TASK DIRECTIONS = Please write out exactly the lines of the data below from the line holding "Client: What does R8->Q + F49->Y give?" through the line holding "Client: What does E45->D + E66->K change?", and leave out the rest.

ENTRIES SUPPLIED =
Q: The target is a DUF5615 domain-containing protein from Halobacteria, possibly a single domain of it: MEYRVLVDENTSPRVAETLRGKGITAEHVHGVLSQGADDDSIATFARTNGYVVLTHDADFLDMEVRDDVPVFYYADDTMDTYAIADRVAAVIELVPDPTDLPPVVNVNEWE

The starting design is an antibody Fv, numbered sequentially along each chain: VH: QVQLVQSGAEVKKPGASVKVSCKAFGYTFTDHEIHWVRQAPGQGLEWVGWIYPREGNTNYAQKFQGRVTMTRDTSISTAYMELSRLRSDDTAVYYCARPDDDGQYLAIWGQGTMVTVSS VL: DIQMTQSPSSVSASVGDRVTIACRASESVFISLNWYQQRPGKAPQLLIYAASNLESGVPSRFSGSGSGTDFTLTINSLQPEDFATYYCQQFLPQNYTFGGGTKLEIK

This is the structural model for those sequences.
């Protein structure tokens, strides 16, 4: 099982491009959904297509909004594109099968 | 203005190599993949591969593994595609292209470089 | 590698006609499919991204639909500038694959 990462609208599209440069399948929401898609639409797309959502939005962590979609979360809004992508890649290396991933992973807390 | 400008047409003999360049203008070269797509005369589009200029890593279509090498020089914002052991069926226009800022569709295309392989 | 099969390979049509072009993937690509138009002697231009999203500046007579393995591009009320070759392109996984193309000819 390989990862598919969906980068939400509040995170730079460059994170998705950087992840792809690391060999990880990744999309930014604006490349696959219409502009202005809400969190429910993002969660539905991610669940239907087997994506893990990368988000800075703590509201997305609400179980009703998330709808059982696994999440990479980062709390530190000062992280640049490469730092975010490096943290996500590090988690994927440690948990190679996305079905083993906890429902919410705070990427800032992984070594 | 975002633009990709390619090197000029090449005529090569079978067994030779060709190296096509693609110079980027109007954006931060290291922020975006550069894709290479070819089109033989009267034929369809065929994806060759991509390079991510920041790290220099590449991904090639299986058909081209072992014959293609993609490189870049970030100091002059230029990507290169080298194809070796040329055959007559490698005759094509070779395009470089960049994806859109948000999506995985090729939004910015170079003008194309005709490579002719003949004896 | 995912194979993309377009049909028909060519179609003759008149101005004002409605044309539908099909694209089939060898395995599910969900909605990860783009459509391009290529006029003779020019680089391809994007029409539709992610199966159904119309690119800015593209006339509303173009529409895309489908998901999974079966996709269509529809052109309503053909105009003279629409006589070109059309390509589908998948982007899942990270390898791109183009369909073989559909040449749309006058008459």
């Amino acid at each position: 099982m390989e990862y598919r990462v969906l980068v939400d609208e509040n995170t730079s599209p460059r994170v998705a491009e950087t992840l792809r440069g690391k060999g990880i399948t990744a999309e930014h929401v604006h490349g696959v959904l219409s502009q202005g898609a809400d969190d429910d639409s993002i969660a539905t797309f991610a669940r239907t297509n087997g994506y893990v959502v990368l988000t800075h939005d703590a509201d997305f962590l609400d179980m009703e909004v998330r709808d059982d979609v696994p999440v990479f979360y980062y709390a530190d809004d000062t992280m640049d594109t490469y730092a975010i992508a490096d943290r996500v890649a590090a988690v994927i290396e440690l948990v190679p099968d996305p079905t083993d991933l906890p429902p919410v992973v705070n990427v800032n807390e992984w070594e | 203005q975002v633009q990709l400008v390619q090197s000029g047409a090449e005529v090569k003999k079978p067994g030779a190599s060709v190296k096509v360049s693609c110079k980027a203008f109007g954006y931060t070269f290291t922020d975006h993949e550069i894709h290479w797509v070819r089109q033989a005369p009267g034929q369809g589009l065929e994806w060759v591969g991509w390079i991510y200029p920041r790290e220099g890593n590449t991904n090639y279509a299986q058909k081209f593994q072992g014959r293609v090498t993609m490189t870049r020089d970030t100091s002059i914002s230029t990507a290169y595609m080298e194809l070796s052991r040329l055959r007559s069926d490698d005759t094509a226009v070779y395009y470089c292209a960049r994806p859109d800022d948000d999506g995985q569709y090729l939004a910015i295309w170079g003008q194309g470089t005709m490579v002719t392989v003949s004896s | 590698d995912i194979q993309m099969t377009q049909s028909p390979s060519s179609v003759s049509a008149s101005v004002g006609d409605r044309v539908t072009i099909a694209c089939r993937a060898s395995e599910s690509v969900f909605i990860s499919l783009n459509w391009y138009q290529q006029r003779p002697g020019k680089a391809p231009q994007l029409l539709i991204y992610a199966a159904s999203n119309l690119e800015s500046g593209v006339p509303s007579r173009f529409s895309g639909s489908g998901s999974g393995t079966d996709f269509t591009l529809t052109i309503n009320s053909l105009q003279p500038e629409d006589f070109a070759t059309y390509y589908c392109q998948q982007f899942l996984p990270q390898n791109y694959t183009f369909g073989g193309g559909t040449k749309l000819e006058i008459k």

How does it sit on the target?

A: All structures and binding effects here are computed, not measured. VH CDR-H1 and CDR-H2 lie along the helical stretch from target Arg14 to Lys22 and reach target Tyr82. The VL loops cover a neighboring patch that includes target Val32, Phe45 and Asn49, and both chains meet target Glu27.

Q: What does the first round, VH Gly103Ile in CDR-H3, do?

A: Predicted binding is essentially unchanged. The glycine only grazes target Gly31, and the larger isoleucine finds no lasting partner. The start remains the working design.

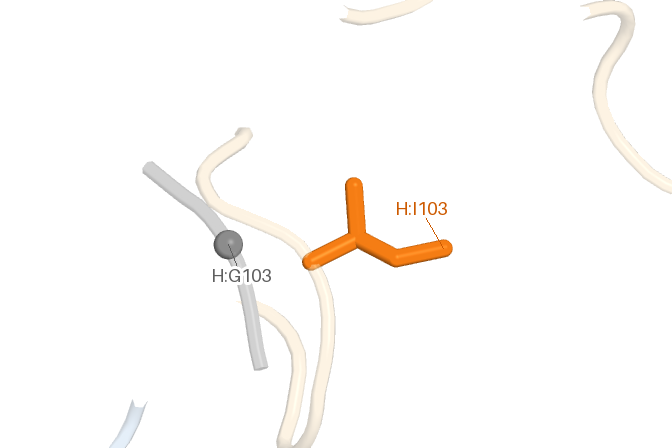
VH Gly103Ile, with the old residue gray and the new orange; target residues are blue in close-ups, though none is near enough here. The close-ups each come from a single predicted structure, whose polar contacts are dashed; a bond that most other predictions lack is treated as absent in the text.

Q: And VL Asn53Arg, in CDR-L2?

==

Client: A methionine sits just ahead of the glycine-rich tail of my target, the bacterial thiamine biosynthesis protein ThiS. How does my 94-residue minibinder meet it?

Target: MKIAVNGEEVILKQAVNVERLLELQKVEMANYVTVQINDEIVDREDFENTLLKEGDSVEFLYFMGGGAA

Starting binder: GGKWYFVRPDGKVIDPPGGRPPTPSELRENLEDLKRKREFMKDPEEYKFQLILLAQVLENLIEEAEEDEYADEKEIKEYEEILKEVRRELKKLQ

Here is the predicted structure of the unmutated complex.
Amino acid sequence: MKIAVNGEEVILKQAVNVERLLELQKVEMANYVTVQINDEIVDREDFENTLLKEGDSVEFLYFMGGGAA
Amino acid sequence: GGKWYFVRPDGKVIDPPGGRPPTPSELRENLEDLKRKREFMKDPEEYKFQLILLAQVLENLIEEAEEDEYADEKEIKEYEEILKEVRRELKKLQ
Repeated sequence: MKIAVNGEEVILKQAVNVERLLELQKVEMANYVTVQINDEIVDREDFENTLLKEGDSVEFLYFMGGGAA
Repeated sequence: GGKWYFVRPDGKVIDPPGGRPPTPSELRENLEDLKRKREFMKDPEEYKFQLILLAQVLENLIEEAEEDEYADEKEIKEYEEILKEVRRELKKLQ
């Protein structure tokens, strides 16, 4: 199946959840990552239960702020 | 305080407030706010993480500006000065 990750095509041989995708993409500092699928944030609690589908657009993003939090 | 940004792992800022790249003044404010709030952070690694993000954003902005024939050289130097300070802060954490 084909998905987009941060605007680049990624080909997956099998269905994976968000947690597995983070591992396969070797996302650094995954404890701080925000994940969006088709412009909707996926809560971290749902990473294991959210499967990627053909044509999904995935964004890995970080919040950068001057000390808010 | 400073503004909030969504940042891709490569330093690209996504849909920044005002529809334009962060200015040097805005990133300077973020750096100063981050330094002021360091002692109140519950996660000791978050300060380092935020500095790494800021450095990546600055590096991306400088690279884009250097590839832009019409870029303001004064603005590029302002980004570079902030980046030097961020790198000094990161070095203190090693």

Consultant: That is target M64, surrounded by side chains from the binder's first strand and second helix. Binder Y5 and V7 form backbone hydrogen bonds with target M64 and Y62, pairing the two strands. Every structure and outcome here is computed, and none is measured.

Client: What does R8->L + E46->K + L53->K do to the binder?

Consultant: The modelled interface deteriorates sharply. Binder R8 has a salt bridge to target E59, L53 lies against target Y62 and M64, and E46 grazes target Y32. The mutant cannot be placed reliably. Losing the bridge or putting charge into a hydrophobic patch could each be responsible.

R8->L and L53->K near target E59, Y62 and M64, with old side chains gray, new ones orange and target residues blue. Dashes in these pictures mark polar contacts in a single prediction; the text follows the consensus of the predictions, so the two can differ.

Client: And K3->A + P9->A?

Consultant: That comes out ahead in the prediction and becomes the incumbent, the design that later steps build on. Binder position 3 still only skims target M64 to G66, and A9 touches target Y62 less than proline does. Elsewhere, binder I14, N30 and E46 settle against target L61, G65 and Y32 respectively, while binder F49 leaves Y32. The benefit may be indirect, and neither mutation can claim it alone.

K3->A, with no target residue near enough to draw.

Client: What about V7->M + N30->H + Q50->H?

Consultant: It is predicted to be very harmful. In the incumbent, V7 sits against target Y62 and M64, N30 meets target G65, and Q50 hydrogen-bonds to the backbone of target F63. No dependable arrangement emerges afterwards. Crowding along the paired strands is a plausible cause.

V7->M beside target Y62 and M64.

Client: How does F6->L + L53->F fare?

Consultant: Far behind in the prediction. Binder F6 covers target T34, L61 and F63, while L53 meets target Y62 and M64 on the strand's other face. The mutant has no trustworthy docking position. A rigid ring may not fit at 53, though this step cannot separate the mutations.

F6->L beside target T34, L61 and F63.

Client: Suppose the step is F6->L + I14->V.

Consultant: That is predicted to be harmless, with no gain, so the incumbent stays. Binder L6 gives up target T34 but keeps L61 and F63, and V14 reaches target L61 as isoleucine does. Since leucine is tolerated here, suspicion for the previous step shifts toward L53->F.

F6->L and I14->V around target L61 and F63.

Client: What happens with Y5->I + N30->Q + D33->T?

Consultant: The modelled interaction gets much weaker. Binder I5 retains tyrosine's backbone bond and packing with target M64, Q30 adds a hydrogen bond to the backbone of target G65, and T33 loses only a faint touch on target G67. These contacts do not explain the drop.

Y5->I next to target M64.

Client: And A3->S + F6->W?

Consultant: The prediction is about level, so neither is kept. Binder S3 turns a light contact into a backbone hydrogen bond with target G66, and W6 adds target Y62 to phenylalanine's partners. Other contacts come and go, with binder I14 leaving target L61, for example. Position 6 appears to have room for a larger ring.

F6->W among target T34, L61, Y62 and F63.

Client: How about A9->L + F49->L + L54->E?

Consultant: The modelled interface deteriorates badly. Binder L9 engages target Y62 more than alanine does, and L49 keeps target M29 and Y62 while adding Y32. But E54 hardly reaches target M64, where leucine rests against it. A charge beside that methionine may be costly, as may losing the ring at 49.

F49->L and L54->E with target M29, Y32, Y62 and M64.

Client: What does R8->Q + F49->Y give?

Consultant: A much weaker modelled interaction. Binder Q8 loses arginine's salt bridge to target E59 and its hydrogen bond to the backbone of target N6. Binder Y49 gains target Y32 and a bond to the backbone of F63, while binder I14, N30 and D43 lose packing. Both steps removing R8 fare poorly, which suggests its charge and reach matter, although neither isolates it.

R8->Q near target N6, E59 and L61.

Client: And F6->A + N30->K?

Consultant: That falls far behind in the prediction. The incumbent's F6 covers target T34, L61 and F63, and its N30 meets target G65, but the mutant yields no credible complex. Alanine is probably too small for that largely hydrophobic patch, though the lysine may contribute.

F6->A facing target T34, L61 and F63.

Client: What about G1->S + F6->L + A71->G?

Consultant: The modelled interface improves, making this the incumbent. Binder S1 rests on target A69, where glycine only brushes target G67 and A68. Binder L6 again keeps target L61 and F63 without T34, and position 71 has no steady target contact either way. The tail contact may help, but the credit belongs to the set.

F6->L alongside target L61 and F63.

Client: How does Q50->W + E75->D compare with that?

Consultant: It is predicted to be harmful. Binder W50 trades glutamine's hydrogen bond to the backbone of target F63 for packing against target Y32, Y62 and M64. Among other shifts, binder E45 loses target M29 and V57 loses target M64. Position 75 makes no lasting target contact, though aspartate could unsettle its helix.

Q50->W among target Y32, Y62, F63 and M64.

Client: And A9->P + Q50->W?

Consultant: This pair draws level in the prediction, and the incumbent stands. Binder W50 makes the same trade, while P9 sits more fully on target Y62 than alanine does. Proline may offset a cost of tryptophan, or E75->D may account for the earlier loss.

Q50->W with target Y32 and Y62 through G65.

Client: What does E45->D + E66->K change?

WRITTEN ANSWER =
Client: What does R8->Q + F49->Y give?

Consultant: A much weaker modelled interaction. Binder Q8 loses arginine's salt bridge to target E59 and its hydrogen bond to the backbone of target N6. Binder Y49 gains target Y32 and a bond to the backbone of F63, while binder I14, N30 and D43 lose packing. Both steps removing R8 fare poorly, which suggests its charge and reach matter, although neither isolates it.

R8->Q near target N6, E59 and L61.

Client: And F6->A + N30->K?

Consultant: That falls far behind in the prediction. The incumbent's F6 covers target T34, L61 and F63, and its N30 meets target G65, but the mutant yields no credible complex. Alanine is probably too small for that largely hydrophobic patch, though the lysine may contribute.

F6->A facing target T34, L61 and F63.

Client: What about G1->S + F6->L + A71->G?

Consultant: The modelled interface improves, making this the incumbent. Binder S1 rests on target A69, where glycine only brushes target G67 and A68. Binder L6 again keeps target L61 and F63 without T34, and position 71 has no steady target contact either way. The tail contact may help, but the credit belongs to the set.

F6->L alongside target L61 and F63.

Client: How does Q50->W + E75->D compare with that?

Consultant: It is predicted to be harmful. Binder W50 trades glutamine's hydrogen bond to the backbone of target F63 for packing against target Y32, Y62 and M64. Among other shifts, binder E45 loses target M29 and V57 loses target M64. Position 75 makes no lasting target contact, though aspartate could unsettle its helix.

Q50->W among target Y32, Y62, F63 and M64.

Client: And A9->P + Q50->W?

Consultant: This pair draws level in the prediction, and the incumbent stands. Binder W50 makes the same trade, while P9 sits more fully on target Y62 than alanine does. Proline may offset a cost of tryptophan, or E75->D may account for the earlier loss.

Q50->W with target Y32 and Y62 through G65.

Client: What does E45->D + E66->K change?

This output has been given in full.